— Data supplied —
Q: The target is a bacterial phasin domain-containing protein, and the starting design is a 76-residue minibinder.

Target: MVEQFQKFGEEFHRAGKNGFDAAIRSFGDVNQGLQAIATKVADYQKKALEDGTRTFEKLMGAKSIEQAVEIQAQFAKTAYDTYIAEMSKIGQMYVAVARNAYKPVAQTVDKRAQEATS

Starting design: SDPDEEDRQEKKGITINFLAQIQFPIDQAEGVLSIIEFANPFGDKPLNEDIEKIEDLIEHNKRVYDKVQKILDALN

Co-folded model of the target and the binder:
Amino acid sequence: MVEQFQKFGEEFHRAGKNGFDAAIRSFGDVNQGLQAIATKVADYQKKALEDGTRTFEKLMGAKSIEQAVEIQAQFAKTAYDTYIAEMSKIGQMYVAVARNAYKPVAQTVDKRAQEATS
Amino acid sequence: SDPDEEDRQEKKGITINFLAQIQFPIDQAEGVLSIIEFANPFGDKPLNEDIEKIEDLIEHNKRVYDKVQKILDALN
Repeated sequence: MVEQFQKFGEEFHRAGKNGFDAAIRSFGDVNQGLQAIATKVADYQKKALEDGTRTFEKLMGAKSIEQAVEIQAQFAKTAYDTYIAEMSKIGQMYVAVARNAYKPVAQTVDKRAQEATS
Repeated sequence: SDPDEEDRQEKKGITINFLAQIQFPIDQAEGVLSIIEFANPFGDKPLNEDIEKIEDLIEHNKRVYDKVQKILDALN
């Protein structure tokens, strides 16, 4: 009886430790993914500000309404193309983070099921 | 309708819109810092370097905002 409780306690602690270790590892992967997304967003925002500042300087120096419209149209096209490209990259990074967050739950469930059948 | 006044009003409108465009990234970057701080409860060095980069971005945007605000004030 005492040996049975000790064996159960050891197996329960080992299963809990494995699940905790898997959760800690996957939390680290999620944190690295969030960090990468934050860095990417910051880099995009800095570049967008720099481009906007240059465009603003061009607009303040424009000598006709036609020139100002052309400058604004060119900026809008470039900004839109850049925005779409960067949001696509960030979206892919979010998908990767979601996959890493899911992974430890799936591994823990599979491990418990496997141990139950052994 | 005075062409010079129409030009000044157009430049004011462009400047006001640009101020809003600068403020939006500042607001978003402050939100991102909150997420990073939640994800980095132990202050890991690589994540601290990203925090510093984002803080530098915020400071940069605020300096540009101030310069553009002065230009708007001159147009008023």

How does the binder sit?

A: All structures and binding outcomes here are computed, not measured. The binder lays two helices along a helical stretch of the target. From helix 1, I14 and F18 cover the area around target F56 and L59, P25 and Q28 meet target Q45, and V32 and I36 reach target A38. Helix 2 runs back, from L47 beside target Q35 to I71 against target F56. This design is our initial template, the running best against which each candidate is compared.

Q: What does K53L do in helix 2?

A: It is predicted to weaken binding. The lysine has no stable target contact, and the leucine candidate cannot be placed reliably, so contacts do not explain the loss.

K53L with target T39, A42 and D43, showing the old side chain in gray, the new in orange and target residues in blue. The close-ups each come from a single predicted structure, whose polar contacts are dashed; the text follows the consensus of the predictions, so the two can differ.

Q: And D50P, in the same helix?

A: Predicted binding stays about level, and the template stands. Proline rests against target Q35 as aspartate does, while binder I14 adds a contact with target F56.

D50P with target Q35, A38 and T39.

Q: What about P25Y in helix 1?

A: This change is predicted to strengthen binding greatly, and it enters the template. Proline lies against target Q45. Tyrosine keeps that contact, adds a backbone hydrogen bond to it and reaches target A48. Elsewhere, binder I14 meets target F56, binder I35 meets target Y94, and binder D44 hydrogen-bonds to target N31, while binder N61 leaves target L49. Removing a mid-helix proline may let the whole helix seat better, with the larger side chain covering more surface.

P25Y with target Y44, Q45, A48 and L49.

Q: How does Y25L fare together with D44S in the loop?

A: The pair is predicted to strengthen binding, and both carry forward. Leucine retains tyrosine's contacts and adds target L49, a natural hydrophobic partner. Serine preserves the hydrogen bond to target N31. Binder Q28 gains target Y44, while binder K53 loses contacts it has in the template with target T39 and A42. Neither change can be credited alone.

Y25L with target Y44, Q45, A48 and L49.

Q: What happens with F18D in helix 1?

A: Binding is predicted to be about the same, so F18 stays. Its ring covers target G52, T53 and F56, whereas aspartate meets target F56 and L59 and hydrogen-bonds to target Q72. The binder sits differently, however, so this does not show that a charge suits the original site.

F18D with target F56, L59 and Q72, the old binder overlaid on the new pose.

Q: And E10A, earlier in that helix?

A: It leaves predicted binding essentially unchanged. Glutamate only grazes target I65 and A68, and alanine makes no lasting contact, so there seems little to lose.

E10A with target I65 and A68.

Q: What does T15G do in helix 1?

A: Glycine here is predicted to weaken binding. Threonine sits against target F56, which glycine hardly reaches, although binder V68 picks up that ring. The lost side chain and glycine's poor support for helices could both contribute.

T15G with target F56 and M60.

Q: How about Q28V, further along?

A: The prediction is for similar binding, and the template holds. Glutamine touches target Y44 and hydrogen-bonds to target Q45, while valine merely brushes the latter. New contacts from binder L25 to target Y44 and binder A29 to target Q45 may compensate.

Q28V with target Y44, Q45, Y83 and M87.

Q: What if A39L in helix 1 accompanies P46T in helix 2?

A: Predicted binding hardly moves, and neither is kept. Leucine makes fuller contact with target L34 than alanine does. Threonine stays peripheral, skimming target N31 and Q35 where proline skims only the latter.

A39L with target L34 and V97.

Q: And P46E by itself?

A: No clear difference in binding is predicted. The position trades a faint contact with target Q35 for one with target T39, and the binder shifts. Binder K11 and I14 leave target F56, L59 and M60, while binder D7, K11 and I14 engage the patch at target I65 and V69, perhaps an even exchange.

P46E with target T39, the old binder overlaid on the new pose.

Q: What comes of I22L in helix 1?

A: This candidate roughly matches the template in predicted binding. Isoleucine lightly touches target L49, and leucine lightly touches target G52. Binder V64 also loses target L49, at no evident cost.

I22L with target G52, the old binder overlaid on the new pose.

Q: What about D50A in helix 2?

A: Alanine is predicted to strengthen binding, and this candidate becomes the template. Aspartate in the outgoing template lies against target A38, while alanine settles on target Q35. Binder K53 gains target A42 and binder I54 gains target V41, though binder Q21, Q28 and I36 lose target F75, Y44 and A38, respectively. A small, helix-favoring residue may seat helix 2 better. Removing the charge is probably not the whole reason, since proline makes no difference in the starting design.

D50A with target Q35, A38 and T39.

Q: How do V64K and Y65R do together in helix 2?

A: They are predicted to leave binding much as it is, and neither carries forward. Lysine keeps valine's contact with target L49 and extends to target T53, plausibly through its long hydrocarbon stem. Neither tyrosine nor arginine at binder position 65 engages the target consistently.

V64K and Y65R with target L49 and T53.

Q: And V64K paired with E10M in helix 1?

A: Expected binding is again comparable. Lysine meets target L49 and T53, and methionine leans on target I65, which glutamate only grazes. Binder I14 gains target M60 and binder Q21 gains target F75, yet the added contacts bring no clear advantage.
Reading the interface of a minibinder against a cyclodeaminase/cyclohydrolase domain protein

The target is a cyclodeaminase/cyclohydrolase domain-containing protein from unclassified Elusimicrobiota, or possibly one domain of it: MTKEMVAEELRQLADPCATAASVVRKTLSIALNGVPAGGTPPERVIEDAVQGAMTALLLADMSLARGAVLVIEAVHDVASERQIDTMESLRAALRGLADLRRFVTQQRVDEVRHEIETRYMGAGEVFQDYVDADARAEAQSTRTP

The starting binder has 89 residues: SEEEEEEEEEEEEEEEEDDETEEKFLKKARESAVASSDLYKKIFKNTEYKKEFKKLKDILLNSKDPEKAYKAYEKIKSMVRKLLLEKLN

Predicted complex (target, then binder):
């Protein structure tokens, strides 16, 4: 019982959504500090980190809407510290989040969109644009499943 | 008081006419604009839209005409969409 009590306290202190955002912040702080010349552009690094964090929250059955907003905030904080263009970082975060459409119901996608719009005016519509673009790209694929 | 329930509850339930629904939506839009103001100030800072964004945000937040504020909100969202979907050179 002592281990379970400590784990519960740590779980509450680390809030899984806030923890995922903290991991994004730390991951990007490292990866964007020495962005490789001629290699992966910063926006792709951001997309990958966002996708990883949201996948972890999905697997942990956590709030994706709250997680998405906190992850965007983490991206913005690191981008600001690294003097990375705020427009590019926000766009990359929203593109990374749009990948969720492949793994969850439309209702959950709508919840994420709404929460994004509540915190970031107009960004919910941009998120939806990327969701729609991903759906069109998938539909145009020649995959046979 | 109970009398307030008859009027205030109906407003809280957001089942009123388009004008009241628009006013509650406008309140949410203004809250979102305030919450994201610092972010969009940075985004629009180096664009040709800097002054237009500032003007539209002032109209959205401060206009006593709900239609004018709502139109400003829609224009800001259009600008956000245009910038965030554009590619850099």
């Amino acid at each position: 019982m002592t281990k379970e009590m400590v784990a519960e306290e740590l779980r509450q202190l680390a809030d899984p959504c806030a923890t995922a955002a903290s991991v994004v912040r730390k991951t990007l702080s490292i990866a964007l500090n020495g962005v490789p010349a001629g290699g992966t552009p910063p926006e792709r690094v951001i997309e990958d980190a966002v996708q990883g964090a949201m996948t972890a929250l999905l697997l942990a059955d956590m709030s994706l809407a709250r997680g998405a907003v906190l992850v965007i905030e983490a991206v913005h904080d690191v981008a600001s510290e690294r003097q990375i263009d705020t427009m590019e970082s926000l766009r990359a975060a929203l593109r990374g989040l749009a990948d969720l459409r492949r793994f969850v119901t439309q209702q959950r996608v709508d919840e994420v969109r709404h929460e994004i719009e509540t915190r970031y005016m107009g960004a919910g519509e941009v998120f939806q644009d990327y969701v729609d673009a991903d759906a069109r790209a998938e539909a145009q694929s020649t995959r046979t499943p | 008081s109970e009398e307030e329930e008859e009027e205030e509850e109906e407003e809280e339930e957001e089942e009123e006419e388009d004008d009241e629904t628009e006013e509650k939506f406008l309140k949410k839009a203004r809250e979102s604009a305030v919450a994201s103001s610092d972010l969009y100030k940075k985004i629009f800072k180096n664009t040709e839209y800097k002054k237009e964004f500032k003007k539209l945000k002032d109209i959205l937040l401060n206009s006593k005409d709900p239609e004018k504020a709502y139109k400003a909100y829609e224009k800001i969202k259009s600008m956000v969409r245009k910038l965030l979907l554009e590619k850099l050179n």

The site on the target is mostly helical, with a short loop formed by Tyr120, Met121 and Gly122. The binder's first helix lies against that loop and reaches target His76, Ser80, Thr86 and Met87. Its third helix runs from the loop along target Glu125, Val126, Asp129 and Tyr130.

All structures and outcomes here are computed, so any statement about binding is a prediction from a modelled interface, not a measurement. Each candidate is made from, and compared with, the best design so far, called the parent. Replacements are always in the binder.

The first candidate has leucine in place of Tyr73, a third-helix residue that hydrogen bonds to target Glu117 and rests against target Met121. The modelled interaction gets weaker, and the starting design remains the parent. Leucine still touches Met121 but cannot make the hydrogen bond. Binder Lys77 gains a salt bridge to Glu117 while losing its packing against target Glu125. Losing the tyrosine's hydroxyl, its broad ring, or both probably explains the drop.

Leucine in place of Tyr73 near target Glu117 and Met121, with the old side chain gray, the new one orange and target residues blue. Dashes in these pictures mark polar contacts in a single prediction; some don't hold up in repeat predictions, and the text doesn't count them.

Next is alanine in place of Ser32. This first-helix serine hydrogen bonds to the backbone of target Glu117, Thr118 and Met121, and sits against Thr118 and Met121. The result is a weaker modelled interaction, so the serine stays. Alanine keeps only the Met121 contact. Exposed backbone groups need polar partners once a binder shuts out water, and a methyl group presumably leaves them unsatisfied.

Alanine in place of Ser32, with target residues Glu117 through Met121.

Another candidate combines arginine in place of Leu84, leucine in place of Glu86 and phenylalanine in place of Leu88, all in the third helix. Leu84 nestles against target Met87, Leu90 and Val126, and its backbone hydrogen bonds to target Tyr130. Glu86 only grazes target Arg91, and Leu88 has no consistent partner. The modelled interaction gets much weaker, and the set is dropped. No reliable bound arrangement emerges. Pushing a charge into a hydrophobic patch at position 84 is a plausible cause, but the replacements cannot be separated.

— Work task —
Using the data above, transcribe the lines that run from the line with "A: Glycine here" to the line with "Q: How about Q28V, further along?", both ends kept, and output nothing else.

— Task output —
A: Glycine here is predicted to weaken binding. Threonine sits against target F56, which glycine hardly reaches, although binder V68 picks up that ring. The lost side chain and glycine's poor support for helices could both contribute.

T15G with target F56 and M60.

Q: How about Q28V, further along?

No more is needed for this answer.